不用说,这是昨晚跟游戏奋战了一夜刚刚起床买“早点”的。

        他们都走在校园里绵长无际的林荫路上,无论是高傲还是随意、是精神还是颓废、是丑还是美,他们都透着待释放的朝气,这体现在她们脸上鼓起的青春痘上、他们拉碴的从未修剪过的胡须上、她们刚试着自己搭配还显得不伦不类的衣服上、他们眉宇间谈论游戏时露出的衷心喜悦上。

        还不到下课的时间,路上并没有多少行人,整洁的校园里芳草嫩绿、绿树茵茵,那些开始学着大人的样子行走的人们从赵涛眼前穿过好像一颗颗流星击中了他的心。

        赵涛忽然觉得这片岁月静好是他多么想追求、多么想留下的东西啊!

        太阳照在脸上,仿佛有一股新鲜的气味在洗礼着他,他想起那个偷偷借光盘玩《同级生》的夏天。

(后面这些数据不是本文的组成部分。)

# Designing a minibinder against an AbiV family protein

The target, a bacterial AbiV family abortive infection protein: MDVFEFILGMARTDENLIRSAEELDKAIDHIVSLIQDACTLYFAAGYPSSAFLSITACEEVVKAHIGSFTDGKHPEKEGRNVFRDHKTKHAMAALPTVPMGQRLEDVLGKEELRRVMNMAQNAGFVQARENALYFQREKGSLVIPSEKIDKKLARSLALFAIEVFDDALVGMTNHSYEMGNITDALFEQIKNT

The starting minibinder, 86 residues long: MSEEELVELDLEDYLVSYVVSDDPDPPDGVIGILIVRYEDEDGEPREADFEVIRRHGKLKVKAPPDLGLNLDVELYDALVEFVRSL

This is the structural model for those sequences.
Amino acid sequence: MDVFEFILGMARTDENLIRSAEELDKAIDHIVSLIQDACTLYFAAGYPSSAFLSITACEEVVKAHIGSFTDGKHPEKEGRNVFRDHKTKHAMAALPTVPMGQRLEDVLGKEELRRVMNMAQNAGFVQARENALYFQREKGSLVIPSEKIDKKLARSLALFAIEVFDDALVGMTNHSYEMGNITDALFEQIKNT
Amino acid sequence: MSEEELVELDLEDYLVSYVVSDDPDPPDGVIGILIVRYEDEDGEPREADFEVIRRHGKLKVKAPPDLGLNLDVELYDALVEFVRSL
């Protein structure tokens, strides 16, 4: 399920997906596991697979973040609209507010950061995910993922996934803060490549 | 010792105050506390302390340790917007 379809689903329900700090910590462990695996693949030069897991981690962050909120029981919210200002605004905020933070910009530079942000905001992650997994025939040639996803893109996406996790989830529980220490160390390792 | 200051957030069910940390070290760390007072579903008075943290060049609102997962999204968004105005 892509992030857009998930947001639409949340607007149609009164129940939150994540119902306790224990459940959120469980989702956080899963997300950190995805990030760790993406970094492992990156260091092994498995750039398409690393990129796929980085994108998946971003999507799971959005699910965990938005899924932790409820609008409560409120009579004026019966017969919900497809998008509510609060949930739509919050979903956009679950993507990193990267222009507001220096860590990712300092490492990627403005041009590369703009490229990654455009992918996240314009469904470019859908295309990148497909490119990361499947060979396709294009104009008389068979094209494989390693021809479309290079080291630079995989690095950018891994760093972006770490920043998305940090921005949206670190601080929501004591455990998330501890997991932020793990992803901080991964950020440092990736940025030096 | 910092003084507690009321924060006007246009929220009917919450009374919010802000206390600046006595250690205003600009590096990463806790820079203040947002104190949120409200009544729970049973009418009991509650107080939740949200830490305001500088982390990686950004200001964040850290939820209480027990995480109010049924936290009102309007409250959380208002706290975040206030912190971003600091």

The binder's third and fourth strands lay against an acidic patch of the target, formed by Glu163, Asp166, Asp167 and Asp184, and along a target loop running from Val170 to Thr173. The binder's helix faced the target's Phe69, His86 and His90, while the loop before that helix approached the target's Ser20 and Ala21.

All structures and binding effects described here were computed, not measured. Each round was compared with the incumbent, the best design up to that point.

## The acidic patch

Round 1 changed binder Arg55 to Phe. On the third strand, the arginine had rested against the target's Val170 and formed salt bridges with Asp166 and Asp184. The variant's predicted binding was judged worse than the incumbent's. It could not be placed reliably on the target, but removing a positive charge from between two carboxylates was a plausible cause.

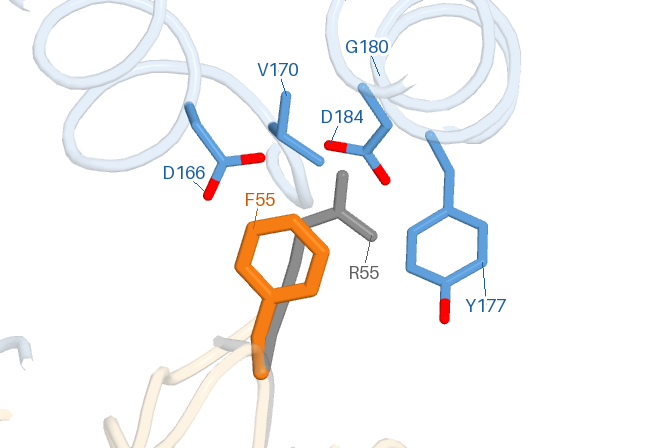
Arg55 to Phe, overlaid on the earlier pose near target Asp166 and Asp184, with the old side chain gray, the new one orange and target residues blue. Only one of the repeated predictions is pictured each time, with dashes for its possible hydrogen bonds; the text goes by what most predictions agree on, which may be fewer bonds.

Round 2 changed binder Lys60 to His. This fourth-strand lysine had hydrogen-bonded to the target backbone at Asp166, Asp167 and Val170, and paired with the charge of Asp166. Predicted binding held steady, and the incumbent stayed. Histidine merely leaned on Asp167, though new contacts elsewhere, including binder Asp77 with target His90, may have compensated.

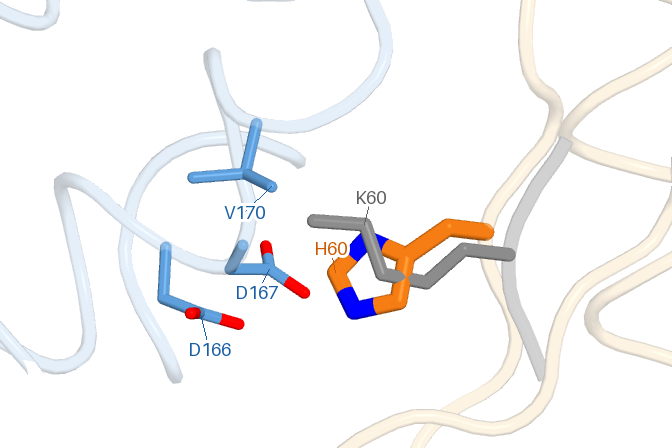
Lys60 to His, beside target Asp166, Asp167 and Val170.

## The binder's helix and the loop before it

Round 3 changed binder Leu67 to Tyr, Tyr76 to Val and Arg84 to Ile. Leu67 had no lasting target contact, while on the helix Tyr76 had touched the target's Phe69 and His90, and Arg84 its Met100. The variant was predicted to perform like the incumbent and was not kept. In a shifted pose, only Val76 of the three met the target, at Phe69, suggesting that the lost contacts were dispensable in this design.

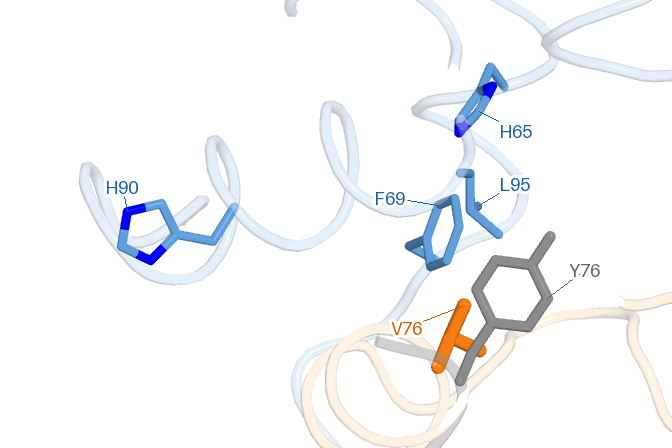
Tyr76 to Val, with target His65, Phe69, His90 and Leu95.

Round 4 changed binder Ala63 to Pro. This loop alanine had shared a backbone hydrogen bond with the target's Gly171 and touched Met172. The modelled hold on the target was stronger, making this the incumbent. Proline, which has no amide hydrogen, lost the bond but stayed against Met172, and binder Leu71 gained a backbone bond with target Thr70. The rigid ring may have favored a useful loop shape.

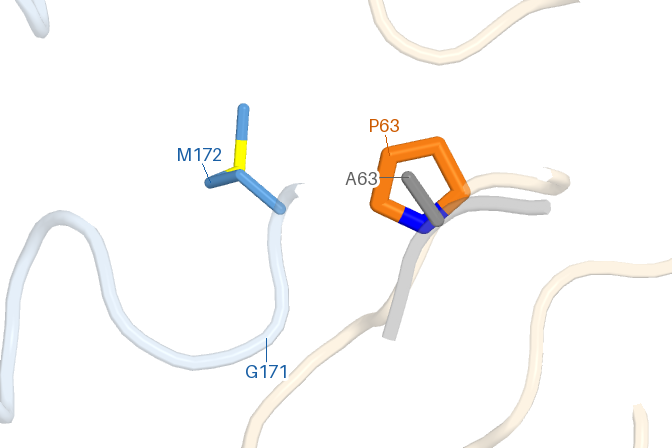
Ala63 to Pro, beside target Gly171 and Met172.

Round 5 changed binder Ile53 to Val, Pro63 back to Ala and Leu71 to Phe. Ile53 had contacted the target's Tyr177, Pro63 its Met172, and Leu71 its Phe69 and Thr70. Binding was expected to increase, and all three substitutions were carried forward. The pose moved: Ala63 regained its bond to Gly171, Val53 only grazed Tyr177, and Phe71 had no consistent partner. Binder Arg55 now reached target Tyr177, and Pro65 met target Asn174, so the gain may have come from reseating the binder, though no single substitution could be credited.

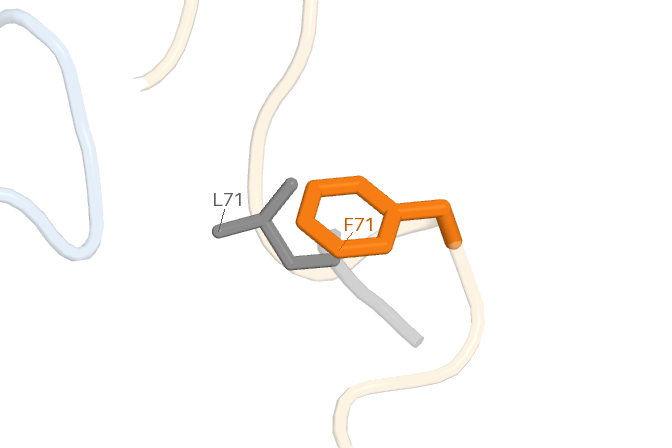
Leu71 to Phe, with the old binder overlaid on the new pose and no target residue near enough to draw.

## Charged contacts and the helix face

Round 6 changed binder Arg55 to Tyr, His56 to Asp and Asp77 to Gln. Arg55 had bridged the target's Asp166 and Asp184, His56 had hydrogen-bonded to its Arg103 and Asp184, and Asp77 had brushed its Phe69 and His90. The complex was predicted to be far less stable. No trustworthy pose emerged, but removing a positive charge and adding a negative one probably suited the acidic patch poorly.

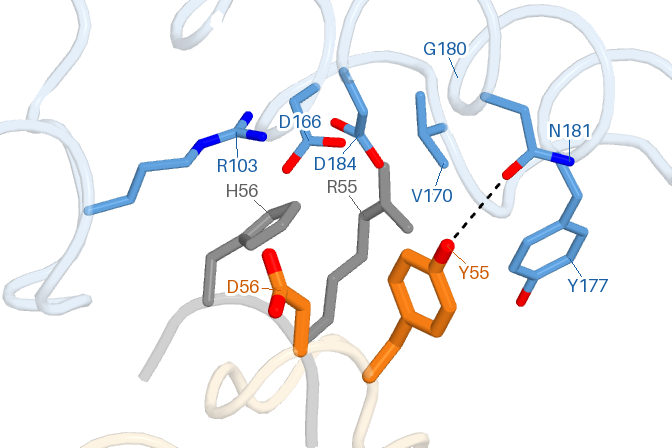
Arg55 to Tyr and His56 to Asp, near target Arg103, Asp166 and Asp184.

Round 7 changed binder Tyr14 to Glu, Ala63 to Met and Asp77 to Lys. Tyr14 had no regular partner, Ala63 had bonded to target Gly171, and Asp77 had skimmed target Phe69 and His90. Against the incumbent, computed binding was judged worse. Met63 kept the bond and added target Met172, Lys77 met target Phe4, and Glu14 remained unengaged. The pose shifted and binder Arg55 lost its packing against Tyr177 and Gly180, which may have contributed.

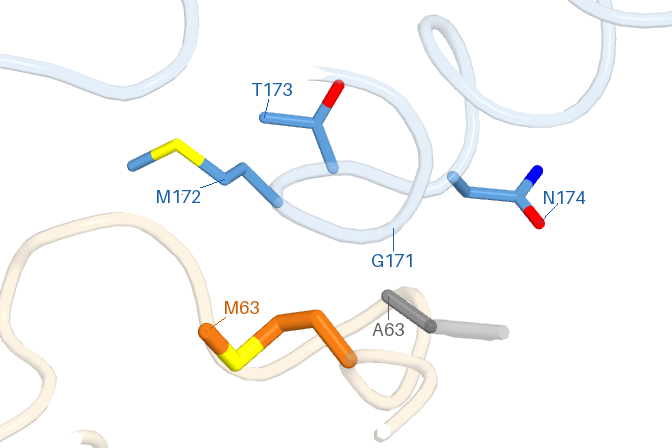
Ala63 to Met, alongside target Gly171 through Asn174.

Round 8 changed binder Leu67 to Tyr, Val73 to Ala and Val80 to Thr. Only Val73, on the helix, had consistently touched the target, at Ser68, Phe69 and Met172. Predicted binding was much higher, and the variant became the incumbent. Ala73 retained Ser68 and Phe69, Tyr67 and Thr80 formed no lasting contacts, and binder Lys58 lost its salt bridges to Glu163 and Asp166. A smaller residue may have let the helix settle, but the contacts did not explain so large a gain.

        那时他还是一个对爱情和女人充满幻想的少年,他憧憬着以后大好的前途,对那些因为自己“不努力”而下岗的工人充满了鄙视。

        那时候他想着打完了游戏就要好好学习,上一所好大学,找一个理想中的女朋友,毕业了找一个高大上的CDB白领工作,就像南朝鲜和台湾电视剧里演的那样,西装革履、开着私家车、夹着公文包出入于的高档办公区,到处都是高楼大厦玻璃墙。

        中午吃着用干净整洁的一次性餐盘装的便当,或者麦当劳、必胜客这样的快餐。

        如果减肥则只喝一杯星巴克的咖啡,读着南方系的报纸、杂志。

        不敢幻想走上人生巅峰,总之会有车有房、有体面的工作和体面的老婆,在纸醉金迷的都市里占领一席之地。

        当然在他憧憬的故事里如果幸运也可能会出现属于他的樱木舞,屌丝的逆袭总是要充满了戏剧性,克鲁苏的情节没有那个青葱少年能够拒绝。